A Vacherin cheese is a cow's-milk (French vache, "cow") cheese. Two main types of French or Swiss Vacherin cheeses exist.
   One is a soft, rich, seasonal cheese contained in a grayish-yellow blanched rind and called Vacherin Mont d'Or. Made from cow's-milk in Switzerland or France, usually in villages of the Jura region (an origin that has been officially controlled since 1981), it typically contains 45 to 50 percent milk fat. It is marketed in a round wooden cheese-box and can be served warmed in its original packaging and eaten like a fondue.

Vacherin Fribourgeois

The other Vacherin, a firmer cheese, is called Vacherin Fribourgeois. It is made in the Fribourg canton of Switzerland where Gruyère originates and has a slightly acidic, resiny flavor, with a varying strength depending on the age and type. It is also a basic component lending character to fondues (depending on the recipe). Vacherin Fribourgeois has Swiss AOC status with 6 varieties being available:
  • Classic (aged: 6-12 weeks)
  • Extra (aged: minimum 12 weeks)
  • Rustic (aged: minimum 12 weeks, but up to 25 weeks(6 months))
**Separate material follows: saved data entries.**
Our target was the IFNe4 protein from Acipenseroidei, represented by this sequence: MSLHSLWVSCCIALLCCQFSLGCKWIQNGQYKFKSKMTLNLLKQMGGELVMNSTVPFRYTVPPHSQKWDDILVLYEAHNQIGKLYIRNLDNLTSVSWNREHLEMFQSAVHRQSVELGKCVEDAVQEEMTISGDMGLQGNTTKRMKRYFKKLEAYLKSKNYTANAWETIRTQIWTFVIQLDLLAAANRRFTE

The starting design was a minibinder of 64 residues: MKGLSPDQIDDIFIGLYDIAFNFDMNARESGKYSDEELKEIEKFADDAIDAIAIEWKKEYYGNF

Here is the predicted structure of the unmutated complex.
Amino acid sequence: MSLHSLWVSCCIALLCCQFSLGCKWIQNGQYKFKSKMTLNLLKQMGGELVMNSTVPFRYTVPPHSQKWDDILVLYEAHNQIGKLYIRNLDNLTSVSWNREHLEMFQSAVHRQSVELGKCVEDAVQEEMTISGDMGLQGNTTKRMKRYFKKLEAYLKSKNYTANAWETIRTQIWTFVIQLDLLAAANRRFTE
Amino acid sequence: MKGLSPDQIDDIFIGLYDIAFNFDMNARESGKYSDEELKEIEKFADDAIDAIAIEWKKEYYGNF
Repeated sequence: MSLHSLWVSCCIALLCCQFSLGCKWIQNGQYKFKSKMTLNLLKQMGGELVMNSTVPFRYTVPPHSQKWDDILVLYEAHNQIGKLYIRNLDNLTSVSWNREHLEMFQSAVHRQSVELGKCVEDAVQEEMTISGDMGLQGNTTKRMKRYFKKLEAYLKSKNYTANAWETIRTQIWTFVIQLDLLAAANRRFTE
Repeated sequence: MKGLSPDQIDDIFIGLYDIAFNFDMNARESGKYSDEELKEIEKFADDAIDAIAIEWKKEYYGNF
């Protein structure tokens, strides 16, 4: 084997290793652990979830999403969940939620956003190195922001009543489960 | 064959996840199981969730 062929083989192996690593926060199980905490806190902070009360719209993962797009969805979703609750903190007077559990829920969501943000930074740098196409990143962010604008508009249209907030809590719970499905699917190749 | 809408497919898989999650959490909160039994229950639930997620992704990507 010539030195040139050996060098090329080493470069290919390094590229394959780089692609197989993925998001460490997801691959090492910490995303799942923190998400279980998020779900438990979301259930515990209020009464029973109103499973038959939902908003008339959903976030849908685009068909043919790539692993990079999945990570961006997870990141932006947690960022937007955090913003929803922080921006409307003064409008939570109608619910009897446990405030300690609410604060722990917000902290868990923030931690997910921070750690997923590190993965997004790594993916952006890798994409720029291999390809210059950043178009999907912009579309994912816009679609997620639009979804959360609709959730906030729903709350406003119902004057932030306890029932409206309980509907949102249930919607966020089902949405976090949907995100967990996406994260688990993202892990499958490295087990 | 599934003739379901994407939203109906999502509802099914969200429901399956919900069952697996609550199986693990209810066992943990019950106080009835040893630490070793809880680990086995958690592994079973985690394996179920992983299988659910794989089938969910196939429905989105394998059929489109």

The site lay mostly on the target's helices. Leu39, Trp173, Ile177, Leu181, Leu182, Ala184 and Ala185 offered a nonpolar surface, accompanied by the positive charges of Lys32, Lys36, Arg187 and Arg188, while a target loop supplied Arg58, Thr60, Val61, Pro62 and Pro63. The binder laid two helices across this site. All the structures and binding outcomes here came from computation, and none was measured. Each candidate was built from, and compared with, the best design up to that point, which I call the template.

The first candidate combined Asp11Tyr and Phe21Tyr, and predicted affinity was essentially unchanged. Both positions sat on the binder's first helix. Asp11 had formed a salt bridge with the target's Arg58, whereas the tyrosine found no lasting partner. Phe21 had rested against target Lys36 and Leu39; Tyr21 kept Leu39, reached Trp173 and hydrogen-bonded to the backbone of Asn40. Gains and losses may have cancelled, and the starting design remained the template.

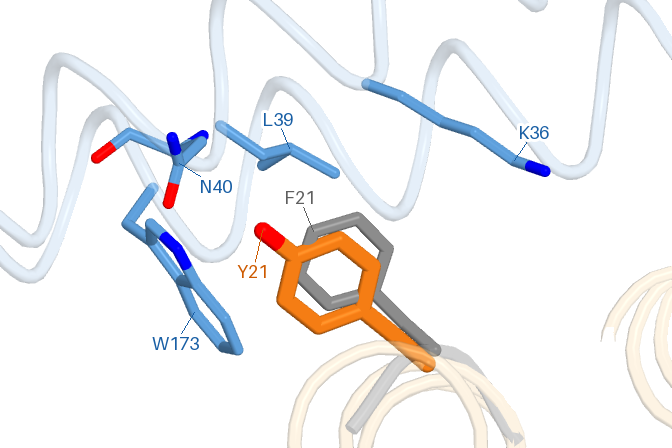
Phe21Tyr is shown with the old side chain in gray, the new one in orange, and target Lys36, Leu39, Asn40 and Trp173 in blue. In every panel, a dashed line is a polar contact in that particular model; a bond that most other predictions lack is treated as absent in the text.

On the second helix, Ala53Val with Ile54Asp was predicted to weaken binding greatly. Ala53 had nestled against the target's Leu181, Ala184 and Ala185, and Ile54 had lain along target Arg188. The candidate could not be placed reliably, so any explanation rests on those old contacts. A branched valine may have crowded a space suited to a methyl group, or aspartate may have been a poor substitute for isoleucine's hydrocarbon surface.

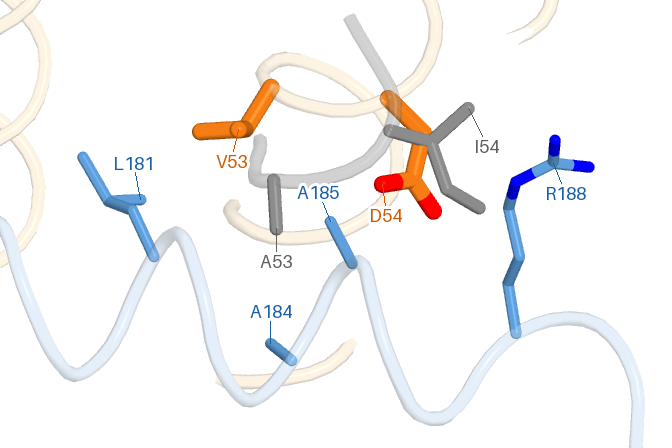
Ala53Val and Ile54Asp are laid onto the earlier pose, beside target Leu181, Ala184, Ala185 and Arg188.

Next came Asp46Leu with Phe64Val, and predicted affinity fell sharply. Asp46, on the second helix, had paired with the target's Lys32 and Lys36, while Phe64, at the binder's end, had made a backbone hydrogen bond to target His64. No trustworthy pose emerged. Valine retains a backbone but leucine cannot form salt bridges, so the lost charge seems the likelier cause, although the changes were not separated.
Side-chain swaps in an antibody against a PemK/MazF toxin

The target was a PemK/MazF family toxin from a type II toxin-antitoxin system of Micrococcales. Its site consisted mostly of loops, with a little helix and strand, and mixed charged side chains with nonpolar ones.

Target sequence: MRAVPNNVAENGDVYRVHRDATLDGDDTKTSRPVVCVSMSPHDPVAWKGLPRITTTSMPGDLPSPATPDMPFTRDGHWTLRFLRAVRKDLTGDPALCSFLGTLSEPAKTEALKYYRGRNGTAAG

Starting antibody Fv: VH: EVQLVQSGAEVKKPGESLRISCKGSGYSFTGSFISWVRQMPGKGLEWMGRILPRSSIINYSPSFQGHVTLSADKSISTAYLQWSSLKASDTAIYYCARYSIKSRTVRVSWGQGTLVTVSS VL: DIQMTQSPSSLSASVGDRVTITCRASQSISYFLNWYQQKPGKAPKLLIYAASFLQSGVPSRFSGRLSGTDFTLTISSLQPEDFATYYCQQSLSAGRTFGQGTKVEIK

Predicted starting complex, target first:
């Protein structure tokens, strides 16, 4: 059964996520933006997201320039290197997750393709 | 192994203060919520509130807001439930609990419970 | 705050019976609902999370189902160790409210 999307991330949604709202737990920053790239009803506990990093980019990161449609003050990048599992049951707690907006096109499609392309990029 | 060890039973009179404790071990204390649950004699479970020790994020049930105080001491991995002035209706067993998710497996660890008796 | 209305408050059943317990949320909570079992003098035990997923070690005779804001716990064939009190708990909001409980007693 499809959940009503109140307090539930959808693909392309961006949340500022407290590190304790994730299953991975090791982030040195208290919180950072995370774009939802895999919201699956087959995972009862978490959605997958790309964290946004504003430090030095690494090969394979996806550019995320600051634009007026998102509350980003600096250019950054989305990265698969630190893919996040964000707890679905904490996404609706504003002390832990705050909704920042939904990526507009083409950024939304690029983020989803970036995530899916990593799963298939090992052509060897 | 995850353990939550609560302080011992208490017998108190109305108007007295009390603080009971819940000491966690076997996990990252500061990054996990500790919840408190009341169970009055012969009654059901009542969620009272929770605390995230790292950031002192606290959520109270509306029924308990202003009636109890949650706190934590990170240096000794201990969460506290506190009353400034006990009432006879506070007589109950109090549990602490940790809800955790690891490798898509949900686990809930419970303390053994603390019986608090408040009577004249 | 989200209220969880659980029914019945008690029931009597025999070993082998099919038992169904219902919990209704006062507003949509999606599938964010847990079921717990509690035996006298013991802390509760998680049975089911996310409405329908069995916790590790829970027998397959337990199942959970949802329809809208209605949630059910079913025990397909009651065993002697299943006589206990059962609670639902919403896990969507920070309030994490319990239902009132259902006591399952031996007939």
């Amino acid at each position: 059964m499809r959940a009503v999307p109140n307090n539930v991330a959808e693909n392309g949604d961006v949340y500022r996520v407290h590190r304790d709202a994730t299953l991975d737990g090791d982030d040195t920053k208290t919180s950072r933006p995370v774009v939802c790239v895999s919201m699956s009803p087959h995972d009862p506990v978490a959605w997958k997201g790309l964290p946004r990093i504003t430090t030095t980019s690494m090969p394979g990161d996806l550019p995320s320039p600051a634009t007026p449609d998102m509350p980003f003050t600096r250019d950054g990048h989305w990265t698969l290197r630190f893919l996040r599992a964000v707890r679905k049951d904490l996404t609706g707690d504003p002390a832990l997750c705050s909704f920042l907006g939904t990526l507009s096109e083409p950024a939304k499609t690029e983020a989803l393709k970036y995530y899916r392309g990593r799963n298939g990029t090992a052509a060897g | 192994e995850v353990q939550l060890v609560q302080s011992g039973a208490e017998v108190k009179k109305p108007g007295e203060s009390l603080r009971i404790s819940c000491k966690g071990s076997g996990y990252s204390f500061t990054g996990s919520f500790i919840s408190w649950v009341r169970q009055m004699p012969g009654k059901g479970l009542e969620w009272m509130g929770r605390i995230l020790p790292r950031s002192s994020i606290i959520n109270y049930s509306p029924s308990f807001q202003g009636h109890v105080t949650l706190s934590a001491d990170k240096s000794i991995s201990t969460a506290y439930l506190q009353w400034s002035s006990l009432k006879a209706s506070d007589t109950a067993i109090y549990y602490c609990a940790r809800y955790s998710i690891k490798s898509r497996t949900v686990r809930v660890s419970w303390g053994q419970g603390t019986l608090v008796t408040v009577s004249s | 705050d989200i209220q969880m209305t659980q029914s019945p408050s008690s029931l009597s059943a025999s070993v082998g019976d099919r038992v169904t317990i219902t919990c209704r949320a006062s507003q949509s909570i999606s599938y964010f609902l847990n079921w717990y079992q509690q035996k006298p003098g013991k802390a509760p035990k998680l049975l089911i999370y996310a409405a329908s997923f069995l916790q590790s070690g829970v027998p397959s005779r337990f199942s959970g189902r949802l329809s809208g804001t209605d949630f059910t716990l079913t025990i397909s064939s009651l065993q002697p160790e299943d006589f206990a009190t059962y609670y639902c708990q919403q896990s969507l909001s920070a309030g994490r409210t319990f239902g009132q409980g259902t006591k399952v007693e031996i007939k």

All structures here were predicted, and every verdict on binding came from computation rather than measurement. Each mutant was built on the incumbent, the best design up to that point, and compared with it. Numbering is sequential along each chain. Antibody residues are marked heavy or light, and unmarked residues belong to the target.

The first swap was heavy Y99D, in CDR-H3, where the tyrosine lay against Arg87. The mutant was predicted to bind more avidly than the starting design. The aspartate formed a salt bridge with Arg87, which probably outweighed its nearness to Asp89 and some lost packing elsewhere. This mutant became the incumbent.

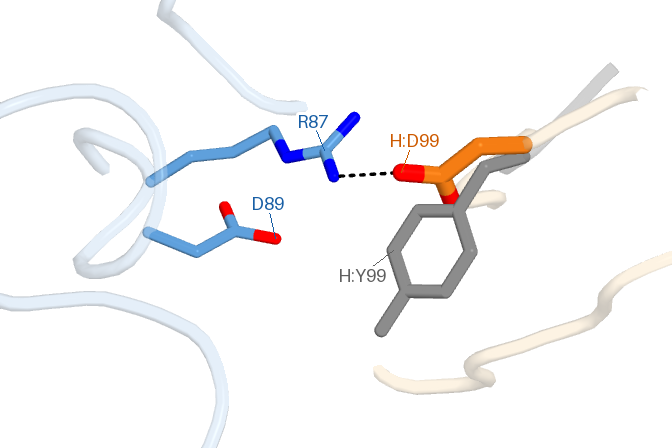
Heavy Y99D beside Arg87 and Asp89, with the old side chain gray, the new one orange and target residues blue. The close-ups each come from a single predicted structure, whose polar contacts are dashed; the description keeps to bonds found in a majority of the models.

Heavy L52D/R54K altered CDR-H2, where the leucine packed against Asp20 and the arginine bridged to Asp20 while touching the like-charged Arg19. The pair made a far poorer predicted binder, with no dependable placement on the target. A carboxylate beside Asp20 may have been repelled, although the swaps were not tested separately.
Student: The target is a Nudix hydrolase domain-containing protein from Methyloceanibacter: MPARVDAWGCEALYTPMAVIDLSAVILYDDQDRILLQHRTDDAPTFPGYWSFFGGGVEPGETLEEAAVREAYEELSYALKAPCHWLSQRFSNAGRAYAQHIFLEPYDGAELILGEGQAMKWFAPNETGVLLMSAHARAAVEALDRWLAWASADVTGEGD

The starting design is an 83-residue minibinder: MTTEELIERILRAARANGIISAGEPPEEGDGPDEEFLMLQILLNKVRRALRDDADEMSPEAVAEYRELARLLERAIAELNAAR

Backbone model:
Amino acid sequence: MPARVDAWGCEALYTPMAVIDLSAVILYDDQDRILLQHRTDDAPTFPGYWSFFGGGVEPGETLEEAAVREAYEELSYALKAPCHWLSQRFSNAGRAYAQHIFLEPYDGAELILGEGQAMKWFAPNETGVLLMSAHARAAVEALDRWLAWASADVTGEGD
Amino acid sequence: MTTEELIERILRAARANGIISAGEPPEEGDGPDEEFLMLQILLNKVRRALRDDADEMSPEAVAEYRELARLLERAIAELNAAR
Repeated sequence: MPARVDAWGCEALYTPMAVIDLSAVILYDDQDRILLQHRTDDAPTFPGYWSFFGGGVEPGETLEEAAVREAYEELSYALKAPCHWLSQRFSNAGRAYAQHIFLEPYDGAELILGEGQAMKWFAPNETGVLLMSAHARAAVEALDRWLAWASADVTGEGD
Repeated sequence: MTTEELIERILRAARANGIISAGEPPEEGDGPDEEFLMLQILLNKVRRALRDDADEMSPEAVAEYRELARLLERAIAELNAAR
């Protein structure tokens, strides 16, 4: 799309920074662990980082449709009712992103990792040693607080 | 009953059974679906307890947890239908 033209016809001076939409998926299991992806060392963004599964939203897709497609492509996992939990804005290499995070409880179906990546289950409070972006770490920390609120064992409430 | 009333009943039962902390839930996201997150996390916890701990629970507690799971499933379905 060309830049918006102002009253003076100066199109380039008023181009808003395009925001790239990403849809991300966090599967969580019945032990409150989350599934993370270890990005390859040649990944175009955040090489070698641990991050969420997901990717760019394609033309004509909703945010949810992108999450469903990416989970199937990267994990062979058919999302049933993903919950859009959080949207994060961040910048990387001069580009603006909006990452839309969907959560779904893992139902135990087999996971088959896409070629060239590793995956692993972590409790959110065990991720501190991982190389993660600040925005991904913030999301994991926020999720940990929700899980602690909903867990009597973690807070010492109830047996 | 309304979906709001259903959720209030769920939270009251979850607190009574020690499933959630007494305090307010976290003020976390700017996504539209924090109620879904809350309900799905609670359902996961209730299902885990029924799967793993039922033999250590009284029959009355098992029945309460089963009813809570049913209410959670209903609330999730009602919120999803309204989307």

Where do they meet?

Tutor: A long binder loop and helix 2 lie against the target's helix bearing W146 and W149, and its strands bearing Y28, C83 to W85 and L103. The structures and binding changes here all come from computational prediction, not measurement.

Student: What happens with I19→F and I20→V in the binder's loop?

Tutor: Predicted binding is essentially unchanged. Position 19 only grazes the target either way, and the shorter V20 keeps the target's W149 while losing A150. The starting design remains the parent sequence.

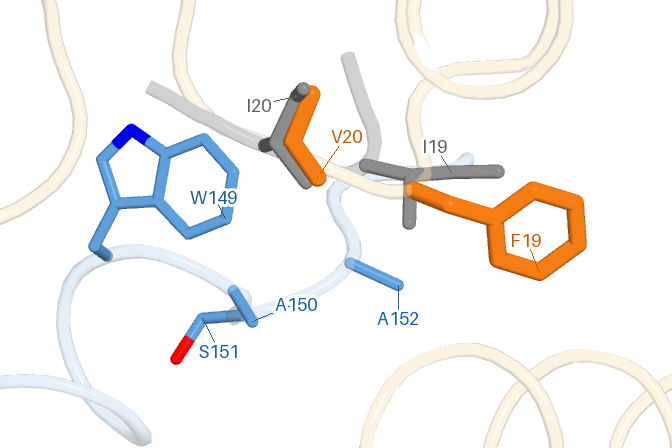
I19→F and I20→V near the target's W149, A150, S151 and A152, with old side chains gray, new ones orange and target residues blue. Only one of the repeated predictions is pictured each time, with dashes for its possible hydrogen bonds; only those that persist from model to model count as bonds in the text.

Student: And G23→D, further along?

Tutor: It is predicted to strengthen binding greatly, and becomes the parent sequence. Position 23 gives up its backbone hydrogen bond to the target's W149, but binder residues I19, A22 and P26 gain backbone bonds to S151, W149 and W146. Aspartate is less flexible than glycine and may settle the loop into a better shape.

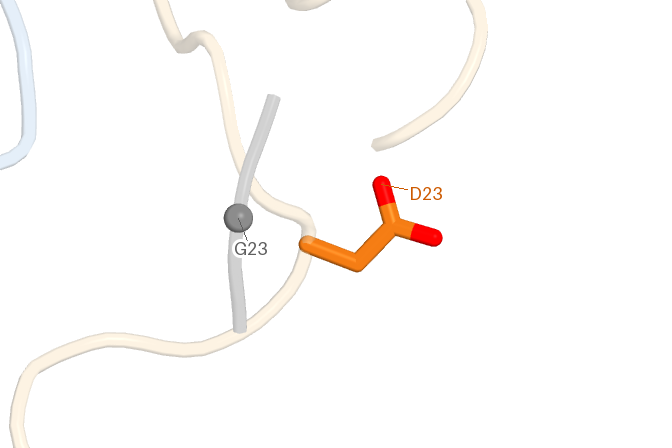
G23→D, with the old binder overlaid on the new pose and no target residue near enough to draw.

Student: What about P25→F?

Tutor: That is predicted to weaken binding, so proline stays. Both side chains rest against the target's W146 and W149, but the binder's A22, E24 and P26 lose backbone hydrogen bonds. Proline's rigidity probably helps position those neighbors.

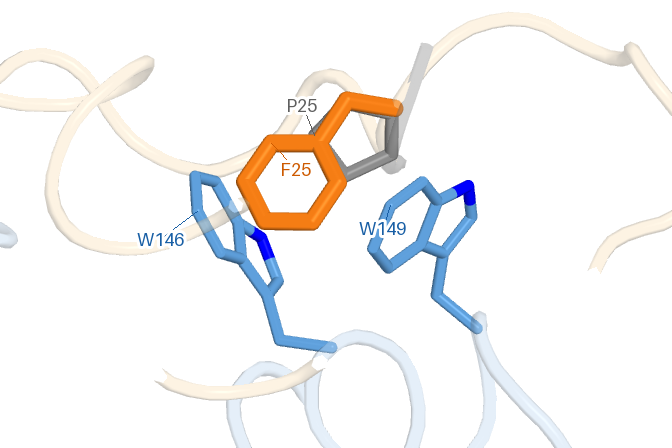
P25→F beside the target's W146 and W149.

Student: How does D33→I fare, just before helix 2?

  • Alpage (aged: 12-25 weeks)
  • Mountain (aged 9-25 weeks)
  • Bio (Organic) (aged: minimum 9 weeks)
Vacherin d'alpage is made from the milk of cows pasturing in alpine meadows and hence has a much richer taste. Vacherin d'alpage are usually made in a cauldron over a wooden fire in some remote chalet on an alpine meadow and they're not easy to find in the trade. The older the vacherin gets, the stronger the smell of ammonia due to microorganism activity in the cheese.